Mais pour des chaînes à relativement faible publique telles que les chaînes de la TNT ou les chaînes dites « du câble », cet outil peut se révéler très utile, car même s'il ne communique pas des chiffres parfaitement représentatifs de la population, il permet tout de même de pouvoir dégager des tendances beaucoup plus précises que Médiamétrie qui ne dispose pas d'échantillons suffisamment importants pour communiquer des données aussi précises que pour les grandes chaînes. De plus, les résultats donnés par les fournisseurs ADSL sont bien moins chers que ceux donnés par Médiamétrie.
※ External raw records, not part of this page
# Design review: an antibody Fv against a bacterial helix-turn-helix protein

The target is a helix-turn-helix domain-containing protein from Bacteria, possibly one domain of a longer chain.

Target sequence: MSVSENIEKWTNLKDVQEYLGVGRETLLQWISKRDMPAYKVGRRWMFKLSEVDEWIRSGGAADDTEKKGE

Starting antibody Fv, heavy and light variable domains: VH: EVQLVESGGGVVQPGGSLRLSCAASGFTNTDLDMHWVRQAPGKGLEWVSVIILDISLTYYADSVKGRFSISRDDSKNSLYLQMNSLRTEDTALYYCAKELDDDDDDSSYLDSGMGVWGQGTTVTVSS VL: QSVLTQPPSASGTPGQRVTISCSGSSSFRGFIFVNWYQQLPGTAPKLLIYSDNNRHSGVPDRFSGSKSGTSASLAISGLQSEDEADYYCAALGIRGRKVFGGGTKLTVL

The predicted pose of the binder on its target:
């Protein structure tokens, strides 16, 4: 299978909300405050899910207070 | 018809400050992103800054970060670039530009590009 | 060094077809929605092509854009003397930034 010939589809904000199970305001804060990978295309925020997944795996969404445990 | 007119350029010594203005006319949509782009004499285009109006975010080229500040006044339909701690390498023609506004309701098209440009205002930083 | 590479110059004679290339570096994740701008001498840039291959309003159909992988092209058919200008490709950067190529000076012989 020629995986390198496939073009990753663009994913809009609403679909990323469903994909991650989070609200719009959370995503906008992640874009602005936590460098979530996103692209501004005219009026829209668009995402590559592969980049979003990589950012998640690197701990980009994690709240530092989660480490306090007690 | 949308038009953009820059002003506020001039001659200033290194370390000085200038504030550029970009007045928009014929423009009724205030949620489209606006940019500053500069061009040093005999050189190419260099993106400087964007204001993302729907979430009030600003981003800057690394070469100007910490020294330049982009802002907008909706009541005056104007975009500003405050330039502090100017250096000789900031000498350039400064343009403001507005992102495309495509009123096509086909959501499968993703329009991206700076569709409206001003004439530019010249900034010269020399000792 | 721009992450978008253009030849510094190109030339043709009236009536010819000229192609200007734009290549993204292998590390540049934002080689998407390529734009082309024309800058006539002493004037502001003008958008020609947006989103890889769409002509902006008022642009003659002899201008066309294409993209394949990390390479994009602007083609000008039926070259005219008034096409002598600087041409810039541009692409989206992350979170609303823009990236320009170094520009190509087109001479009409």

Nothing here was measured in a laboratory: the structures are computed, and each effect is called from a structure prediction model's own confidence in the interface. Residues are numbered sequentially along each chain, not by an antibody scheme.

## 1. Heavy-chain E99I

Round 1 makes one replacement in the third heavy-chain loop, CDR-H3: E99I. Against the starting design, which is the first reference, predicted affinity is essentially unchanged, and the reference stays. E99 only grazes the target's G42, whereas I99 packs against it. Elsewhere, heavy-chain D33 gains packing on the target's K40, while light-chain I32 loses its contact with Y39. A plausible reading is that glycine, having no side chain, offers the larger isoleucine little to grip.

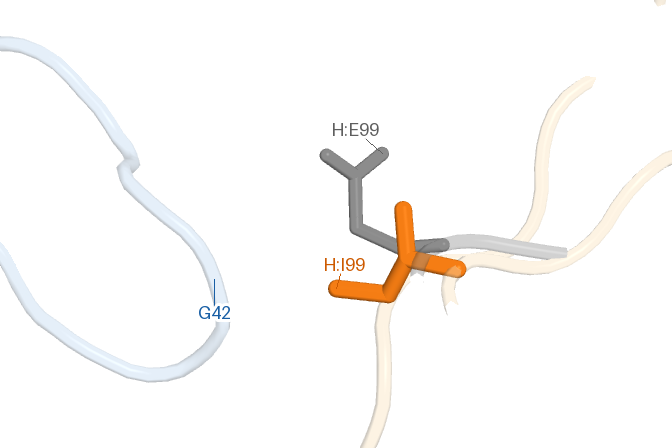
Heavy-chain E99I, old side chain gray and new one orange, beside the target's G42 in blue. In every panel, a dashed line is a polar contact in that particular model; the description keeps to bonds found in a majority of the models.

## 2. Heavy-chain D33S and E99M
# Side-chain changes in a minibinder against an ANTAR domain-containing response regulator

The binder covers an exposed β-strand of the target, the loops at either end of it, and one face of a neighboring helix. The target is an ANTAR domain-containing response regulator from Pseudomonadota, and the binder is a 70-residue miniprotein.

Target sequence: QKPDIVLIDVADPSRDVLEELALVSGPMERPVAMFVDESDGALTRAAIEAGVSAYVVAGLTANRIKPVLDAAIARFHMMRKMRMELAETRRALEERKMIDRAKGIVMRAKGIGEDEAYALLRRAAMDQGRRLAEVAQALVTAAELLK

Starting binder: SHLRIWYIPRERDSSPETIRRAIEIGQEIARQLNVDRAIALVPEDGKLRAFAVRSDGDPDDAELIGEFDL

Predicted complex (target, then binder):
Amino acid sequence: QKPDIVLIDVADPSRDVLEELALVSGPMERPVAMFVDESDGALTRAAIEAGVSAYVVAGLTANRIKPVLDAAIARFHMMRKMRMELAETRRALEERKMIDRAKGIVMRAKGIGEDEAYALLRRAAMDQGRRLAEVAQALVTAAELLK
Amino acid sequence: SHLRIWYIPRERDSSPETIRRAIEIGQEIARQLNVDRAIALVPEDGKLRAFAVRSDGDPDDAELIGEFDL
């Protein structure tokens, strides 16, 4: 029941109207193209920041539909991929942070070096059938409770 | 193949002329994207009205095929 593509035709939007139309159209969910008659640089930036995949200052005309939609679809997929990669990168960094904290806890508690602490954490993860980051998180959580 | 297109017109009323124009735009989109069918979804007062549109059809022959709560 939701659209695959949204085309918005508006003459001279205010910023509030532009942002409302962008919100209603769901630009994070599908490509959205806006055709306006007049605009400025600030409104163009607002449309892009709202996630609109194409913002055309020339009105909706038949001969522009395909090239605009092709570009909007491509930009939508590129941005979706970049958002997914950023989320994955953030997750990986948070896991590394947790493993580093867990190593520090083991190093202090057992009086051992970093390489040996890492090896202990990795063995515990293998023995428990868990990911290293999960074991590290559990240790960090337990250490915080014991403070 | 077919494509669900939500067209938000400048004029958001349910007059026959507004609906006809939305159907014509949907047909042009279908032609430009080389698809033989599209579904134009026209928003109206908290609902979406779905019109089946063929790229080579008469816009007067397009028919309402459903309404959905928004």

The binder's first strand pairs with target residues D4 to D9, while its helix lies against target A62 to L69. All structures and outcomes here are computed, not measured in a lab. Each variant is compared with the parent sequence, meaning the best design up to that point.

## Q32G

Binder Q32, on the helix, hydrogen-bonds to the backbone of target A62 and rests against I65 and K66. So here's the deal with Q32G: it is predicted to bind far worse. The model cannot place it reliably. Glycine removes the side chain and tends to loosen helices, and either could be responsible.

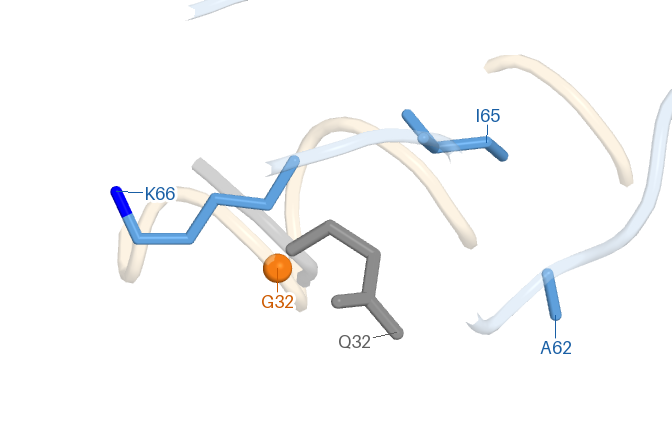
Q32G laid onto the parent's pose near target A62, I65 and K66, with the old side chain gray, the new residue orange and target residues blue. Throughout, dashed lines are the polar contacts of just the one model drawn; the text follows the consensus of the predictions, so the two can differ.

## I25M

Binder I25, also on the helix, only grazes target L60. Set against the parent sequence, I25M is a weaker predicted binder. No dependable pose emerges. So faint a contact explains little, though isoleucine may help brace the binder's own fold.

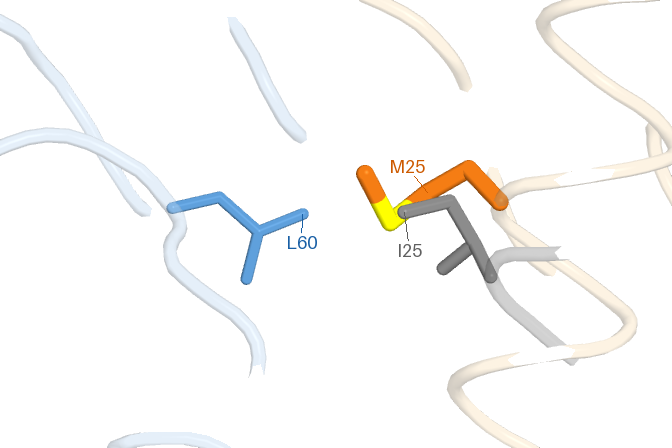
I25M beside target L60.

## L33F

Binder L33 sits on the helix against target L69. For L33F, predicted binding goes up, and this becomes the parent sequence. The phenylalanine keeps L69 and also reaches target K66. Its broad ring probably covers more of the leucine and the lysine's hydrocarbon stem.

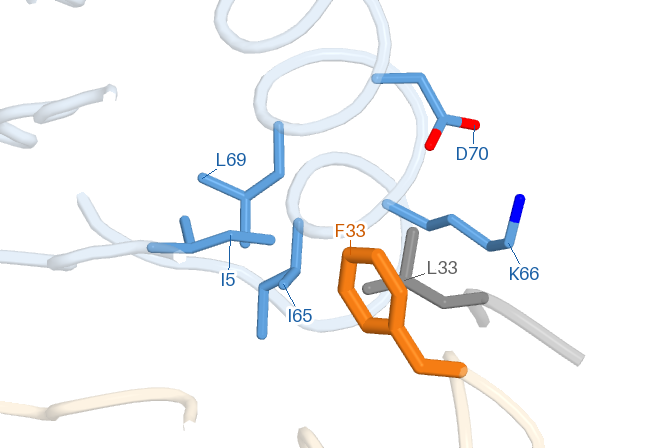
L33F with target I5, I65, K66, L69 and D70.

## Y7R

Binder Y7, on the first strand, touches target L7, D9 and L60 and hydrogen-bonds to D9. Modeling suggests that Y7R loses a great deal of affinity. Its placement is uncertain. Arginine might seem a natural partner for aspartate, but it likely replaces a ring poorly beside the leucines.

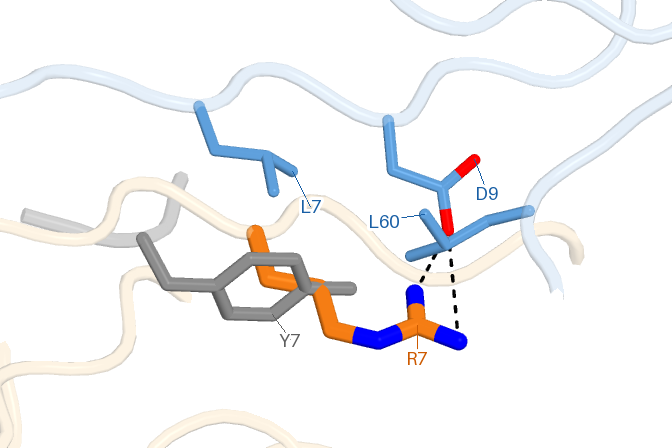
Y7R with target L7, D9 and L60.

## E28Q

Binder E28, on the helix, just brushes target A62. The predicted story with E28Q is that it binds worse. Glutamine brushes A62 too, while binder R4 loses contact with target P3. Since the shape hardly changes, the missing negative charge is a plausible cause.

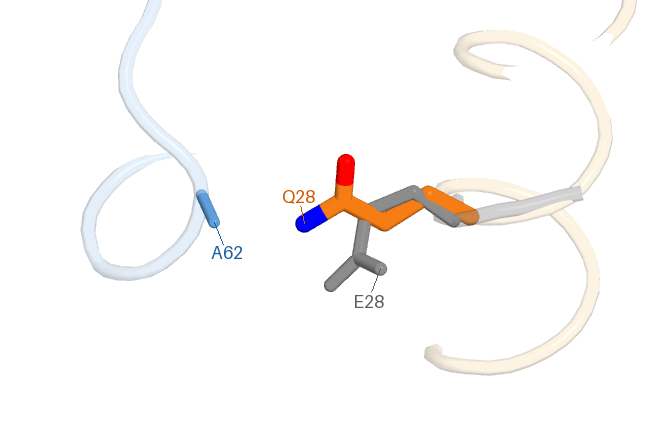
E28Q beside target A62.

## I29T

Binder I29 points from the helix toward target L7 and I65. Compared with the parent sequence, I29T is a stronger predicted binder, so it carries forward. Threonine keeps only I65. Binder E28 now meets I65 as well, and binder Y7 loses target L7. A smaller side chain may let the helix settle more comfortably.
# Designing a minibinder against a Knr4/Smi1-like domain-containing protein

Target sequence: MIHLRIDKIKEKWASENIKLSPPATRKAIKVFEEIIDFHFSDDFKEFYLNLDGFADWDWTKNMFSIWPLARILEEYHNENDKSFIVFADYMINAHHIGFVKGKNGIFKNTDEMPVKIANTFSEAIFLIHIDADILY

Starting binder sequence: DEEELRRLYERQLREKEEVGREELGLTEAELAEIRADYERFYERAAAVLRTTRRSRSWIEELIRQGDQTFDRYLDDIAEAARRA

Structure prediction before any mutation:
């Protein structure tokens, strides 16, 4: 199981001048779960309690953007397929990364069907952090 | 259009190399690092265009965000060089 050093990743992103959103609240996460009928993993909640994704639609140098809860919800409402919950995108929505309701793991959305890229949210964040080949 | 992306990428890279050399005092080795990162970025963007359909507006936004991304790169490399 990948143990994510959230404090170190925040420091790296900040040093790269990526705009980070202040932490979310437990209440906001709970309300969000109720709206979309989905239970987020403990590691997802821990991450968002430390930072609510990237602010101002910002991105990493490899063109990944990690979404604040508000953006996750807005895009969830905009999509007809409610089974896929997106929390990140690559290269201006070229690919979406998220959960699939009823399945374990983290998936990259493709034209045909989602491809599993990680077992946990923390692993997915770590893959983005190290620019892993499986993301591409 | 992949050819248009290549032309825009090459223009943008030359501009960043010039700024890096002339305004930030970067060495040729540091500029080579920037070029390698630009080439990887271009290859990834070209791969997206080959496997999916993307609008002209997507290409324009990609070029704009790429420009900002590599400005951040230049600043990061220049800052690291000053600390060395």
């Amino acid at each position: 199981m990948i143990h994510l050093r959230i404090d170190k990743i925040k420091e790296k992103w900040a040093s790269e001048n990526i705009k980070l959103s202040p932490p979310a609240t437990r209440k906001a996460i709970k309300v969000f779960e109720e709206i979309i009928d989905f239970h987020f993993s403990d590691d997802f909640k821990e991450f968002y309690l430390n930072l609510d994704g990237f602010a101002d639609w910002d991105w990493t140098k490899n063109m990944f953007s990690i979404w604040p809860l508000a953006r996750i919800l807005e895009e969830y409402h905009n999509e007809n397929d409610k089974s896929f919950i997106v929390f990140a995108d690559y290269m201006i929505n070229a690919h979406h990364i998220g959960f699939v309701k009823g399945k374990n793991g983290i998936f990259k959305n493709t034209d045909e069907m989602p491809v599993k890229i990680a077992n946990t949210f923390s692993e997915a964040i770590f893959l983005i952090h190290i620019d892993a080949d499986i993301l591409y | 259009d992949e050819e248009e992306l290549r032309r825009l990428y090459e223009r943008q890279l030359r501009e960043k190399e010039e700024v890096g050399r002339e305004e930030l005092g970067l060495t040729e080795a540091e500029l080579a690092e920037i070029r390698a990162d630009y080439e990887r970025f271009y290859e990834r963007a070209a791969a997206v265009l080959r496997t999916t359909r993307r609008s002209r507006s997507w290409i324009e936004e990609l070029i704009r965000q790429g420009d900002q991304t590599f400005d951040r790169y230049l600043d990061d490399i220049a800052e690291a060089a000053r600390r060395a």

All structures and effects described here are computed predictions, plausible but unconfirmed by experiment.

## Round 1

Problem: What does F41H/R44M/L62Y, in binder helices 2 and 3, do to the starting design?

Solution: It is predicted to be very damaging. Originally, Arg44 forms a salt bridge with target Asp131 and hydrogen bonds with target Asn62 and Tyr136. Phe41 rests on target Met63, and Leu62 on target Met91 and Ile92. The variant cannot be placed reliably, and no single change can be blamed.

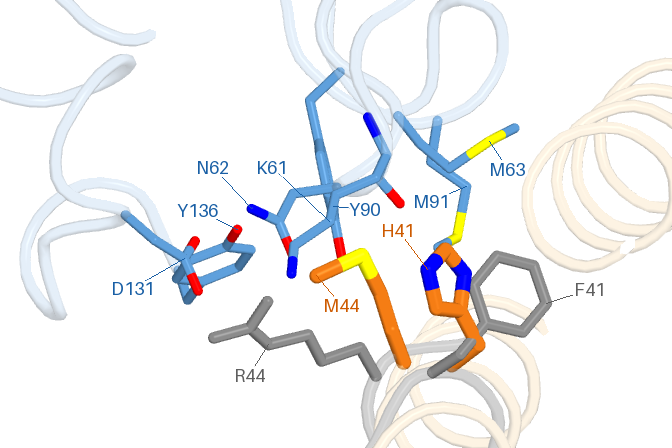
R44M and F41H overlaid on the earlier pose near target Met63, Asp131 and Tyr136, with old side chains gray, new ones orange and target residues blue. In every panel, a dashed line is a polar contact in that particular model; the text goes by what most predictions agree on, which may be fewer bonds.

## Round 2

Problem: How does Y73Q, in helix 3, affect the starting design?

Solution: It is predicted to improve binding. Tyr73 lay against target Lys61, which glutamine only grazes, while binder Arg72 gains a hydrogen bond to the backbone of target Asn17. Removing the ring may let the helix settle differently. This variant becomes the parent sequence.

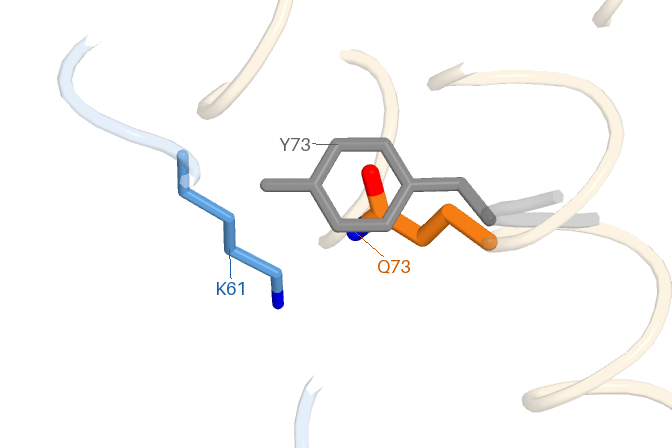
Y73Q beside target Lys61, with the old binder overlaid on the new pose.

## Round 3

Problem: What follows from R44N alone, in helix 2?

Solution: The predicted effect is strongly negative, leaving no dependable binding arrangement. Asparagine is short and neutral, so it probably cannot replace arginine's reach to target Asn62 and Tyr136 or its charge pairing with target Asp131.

5. Que penser de ces mesures d'audience ?
Comme nous avons pu le voir, ces mesures sont une nécessité pour les chaînes de télévision. Après avoir regardé les méthodes utilisées pour effectuer ces mesures, nous avons pu voir que globalement, il y avait une recherche assez poussée pour être le plus réaliste possible. Mais d'un autre coté, faute de données chiffrées quelques paramètres ne pouvant pas être chiffrés et pouvant très certainement influer sur les résultats ne sont pas pris en compte.
Malgré tous ces défauts, la méthode de sondage par panels demeure encore à ce jour la solution économiquement viable la plus fiable ayant été mise au point.